Hope you had a great weekend of Turkey, Stuffing, good food and good friends!

BB

The Weekend


It was a picture perfect weekend here in New England. I had a great time working on my goal list, outlining future blog posts and visiting locally with friends. I took the above photo from my car, the trees are in glorious color. This is one reason why I live in New England.

Up Almost 1,000 points!

The Dow just closed and it was up almost 1,000 points. This whole banking crisis is wild. I just hope the world markets level out and we can get back to "normal", what ever normal may be.

Thursday, October 9, 2008

A Few Updates

I've been absent from blogging and reading for the main reason I've been busy with the second job, the primary job and my laptop at home has decided not to work (the L, the O, the 9 and a bunch of other keys don't work). It's been difficult to post at work recently, just not a lot of time to hang out on blogger when people are hanging out over my shoulder.
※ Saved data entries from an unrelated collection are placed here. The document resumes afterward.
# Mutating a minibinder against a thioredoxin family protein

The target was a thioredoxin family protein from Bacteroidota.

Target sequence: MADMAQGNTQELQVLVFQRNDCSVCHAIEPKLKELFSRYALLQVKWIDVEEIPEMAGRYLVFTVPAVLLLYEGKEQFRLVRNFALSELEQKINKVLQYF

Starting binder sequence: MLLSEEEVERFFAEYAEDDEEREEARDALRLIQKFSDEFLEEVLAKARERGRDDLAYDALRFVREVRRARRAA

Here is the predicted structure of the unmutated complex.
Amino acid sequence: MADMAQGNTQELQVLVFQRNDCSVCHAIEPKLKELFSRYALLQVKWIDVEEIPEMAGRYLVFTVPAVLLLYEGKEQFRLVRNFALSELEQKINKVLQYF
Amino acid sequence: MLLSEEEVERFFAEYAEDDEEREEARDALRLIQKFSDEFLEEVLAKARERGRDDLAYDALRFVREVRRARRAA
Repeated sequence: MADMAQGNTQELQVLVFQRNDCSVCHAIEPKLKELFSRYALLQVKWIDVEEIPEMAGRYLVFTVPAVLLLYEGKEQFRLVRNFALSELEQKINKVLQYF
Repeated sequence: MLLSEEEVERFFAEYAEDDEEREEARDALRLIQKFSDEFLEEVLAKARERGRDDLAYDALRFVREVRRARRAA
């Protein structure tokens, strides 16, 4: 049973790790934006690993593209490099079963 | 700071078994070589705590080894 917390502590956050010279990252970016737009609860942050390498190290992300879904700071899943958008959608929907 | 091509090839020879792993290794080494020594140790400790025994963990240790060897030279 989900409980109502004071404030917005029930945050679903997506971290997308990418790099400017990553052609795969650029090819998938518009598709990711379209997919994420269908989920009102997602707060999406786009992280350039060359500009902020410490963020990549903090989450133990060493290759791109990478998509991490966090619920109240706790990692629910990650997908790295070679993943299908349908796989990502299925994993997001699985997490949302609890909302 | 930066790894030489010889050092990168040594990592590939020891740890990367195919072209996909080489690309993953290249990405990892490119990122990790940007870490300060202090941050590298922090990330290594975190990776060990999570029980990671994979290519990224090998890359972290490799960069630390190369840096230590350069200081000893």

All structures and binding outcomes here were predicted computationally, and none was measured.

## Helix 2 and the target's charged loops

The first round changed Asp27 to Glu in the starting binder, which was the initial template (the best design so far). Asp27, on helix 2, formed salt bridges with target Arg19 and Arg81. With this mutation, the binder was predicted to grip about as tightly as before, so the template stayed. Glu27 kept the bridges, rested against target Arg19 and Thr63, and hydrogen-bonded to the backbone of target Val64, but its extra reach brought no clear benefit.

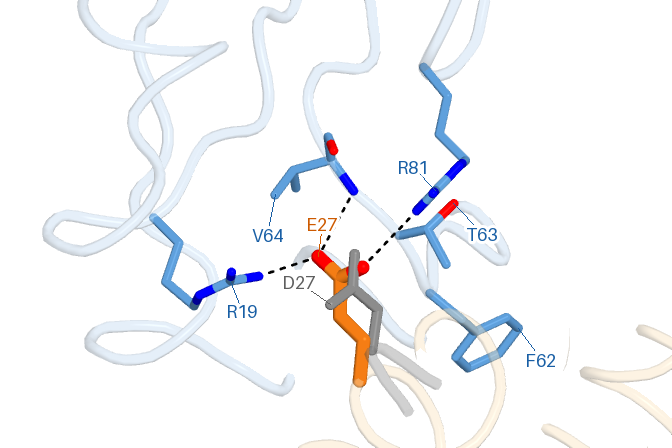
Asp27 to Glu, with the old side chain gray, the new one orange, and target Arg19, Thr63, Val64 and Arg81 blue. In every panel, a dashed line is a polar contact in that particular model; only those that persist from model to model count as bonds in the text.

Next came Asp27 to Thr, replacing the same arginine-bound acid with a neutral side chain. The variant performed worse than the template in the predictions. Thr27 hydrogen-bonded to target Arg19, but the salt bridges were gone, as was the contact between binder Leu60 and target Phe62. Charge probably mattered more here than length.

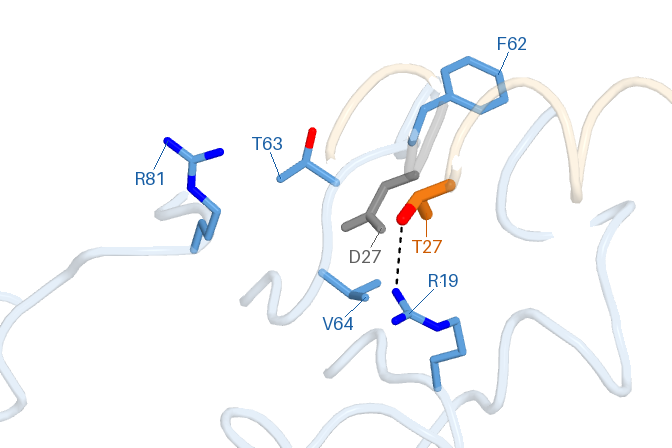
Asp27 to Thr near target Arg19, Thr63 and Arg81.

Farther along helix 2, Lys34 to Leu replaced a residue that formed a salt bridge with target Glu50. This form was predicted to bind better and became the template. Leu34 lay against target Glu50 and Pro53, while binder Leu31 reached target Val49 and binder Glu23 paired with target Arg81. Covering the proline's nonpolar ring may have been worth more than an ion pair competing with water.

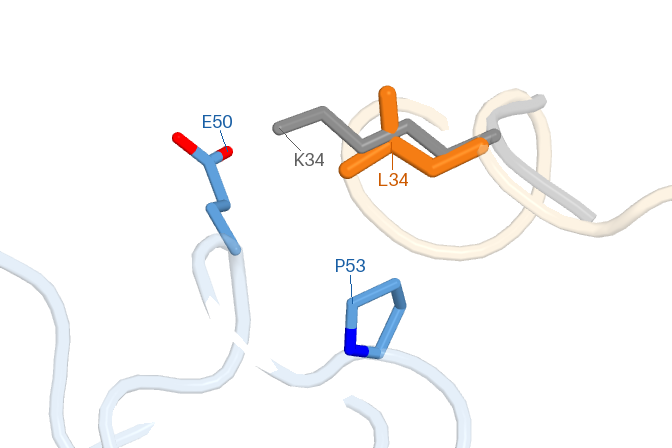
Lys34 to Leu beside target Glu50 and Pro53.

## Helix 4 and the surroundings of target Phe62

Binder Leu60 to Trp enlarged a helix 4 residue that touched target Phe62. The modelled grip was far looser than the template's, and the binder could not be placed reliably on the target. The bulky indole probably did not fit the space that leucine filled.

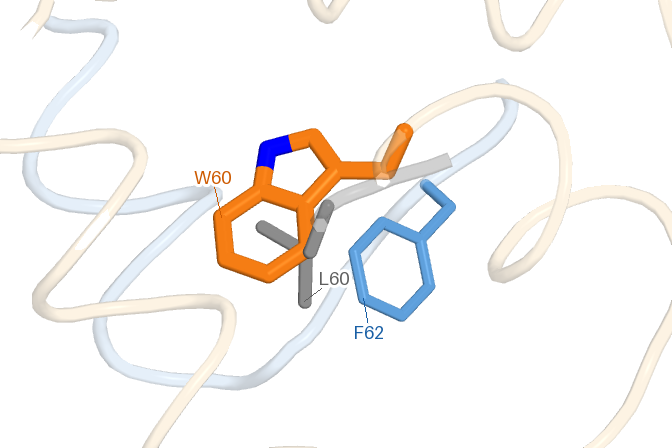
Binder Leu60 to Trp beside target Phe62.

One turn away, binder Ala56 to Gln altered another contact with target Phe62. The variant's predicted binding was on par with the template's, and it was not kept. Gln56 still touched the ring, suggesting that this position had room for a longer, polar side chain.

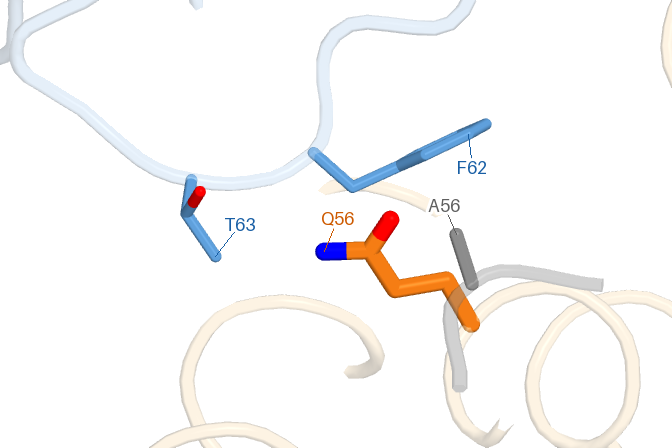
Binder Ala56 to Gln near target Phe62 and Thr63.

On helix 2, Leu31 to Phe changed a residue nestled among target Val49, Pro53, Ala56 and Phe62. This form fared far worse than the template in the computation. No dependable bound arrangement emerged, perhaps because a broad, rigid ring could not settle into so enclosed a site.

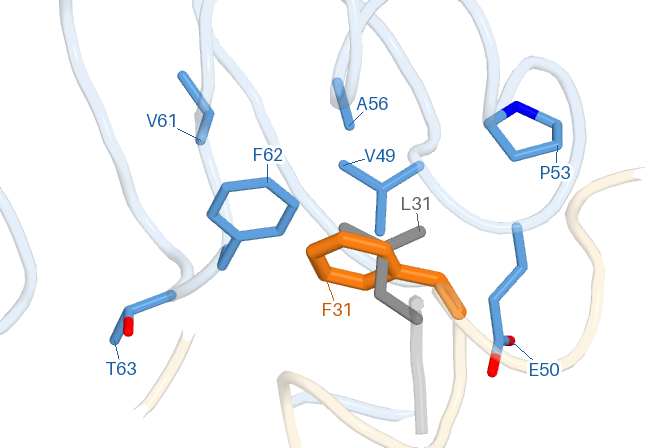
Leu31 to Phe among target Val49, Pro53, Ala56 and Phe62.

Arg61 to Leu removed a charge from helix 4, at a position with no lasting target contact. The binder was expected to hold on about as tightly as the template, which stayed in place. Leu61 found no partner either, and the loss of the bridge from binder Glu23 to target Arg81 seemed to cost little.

I took Friday off to go work my second job for the weekend. I achieved my on going goal of making enough money to cover my car payment for the month. I have a bit of vacation time and just can't swing a vacation right now, so I used the day off to earn some extra cash. I can't and won't do this on a regular basis, but this was my exception to the rule. I'm a firm believer in vacations (stay at home or travel) to refresh the mind and spirit, as much as I want to achieve certain financial goals, the time off is needed and necessary. As of now, I don't have any time scheduled at the second job until at least the middle of November. Not great, but for now, out of my control.

I deposited the check from my friend Adam on Thursday (I missed the credit union on Wednesday) and so far it has not bounced on my account. I did send an e-mail reminding him that the check was going to my account. He was traveling for a big trade show this past weekend and I don't know what access he had to e-mail or if he was going to just "ignore" my e-mail. We shall see.

Like many people, my boss at my current job is not happy with the whole economic bailout and subsequent fluctuations in the stock markets. I'm not either. It does affect our business. My boss has an obsession with how and what the Dow Jones does. I've switched my focus to the FTSE. I get the FTSE closing figures around coffee break time. We are keeping our fingers crossed that this will settle down in the next week or two.

I do need to figure out my October goals. I very much liked having just two goals to work for, it made me a happier person. I did not give into those feelings of "failure" when my lengthy goal list was not met. Like I've said before, I'm trying to look at the glass half full.

On the upside, it IS a glorious day here in New England,I hope it is the same for all of you! I'll be back to posting on a regular basis in a day or three.